• INSTRUCTIONS TO FOLLOW: Your copy should start at the line with "Everything said below" and end at the line with "## 2. E5Q and Y32W" in the data below. Transcribe only those lines, exactly, pictures excluded.

• PROVIDED MATERIAL:

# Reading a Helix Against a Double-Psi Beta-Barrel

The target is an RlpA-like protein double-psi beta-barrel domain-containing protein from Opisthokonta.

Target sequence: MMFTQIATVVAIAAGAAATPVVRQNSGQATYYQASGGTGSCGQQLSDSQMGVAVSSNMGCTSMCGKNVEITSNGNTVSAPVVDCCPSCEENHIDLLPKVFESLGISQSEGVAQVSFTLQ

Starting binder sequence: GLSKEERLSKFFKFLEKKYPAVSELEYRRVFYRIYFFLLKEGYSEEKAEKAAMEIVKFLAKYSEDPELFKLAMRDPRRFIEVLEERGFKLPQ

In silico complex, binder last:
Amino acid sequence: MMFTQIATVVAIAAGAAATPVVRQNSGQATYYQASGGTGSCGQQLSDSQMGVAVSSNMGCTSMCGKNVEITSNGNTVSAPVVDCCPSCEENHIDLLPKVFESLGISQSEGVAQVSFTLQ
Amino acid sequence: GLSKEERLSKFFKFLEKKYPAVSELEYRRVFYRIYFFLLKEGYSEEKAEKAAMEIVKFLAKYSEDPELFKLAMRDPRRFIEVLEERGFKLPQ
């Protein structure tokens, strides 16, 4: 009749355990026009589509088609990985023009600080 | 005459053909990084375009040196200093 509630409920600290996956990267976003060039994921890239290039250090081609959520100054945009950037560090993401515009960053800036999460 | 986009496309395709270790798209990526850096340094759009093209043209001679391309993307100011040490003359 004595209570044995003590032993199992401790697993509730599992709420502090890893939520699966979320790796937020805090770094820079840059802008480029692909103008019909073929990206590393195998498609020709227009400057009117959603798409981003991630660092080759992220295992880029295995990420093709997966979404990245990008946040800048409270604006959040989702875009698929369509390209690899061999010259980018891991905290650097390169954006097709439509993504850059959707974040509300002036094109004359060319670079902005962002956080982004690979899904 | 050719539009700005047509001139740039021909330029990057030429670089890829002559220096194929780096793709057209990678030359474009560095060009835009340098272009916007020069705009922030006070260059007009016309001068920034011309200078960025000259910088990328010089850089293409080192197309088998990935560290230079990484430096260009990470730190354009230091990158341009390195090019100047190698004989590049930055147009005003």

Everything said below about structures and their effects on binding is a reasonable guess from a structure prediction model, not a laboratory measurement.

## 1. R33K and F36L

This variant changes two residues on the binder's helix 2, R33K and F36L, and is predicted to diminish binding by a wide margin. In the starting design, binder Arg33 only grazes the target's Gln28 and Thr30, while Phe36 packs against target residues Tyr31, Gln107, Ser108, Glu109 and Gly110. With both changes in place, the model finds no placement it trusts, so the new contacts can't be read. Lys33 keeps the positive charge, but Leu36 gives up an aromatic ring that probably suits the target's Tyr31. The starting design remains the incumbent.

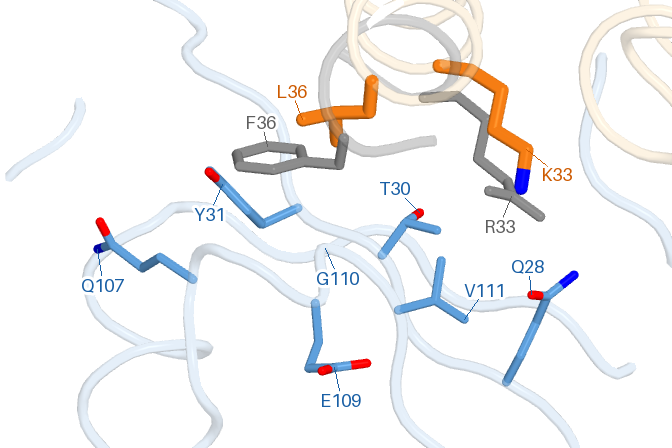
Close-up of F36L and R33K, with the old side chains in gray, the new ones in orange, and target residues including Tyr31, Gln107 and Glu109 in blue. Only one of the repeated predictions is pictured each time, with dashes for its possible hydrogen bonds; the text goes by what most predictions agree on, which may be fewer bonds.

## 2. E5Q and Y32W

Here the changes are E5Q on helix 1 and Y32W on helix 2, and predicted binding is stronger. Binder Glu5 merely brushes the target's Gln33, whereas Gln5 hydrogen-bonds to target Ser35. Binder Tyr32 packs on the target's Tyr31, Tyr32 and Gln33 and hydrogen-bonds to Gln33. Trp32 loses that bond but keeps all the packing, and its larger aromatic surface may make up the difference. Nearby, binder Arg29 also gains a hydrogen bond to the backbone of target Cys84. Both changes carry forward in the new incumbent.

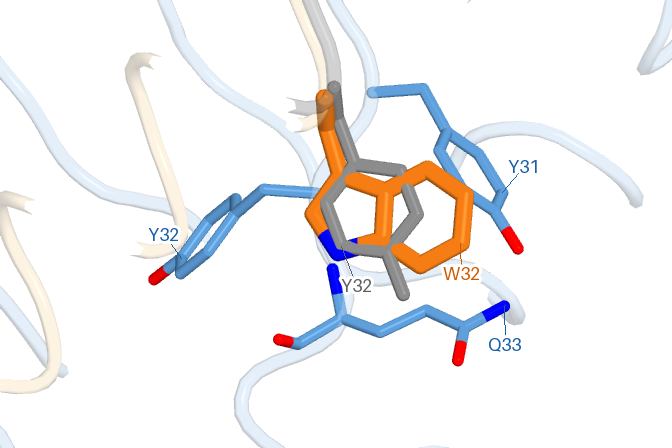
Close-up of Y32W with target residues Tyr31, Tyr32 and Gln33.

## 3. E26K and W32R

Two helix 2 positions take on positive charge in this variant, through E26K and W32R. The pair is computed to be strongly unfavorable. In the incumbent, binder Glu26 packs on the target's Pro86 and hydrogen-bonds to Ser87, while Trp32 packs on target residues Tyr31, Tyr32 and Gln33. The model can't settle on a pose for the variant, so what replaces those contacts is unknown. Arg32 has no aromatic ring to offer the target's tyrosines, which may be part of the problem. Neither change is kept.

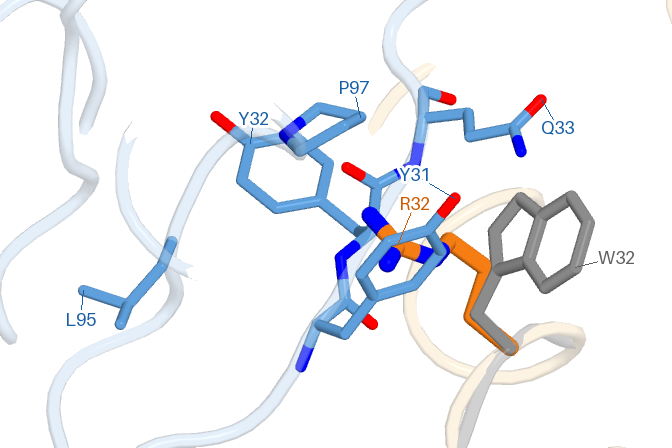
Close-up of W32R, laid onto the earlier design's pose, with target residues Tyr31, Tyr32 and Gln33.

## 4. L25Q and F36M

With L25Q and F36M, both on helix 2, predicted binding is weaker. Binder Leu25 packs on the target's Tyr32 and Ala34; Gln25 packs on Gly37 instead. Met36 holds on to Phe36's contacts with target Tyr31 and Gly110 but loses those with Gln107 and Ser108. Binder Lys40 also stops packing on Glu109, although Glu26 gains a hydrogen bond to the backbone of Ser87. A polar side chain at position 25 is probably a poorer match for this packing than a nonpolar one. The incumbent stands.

• EXPECTED OUTPUT:
Everything said below about structures and their effects on binding is a reasonable guess from a structure prediction model, not a laboratory measurement.

## 1. R33K and F36L

This variant changes two residues on the binder's helix 2, R33K and F36L, and is predicted to diminish binding by a wide margin. In the starting design, binder Arg33 only grazes the target's Gln28 and Thr30, while Phe36 packs against target residues Tyr31, Gln107, Ser108, Glu109 and Gly110. With both changes in place, the model finds no placement it trusts, so the new contacts can't be read. Lys33 keeps the positive charge, but Leu36 gives up an aromatic ring that probably suits the target's Tyr31. The starting design remains the incumbent.

Close-up of F36L and R33K, with the old side chains in gray, the new ones in orange, and target residues including Tyr31, Gln107 and Glu109 in blue. Only one of the repeated predictions is pictured each time, with dashes for its possible hydrogen bonds; the text goes by what most predictions agree on, which may be fewer bonds.

## 2. E5Q and Y32W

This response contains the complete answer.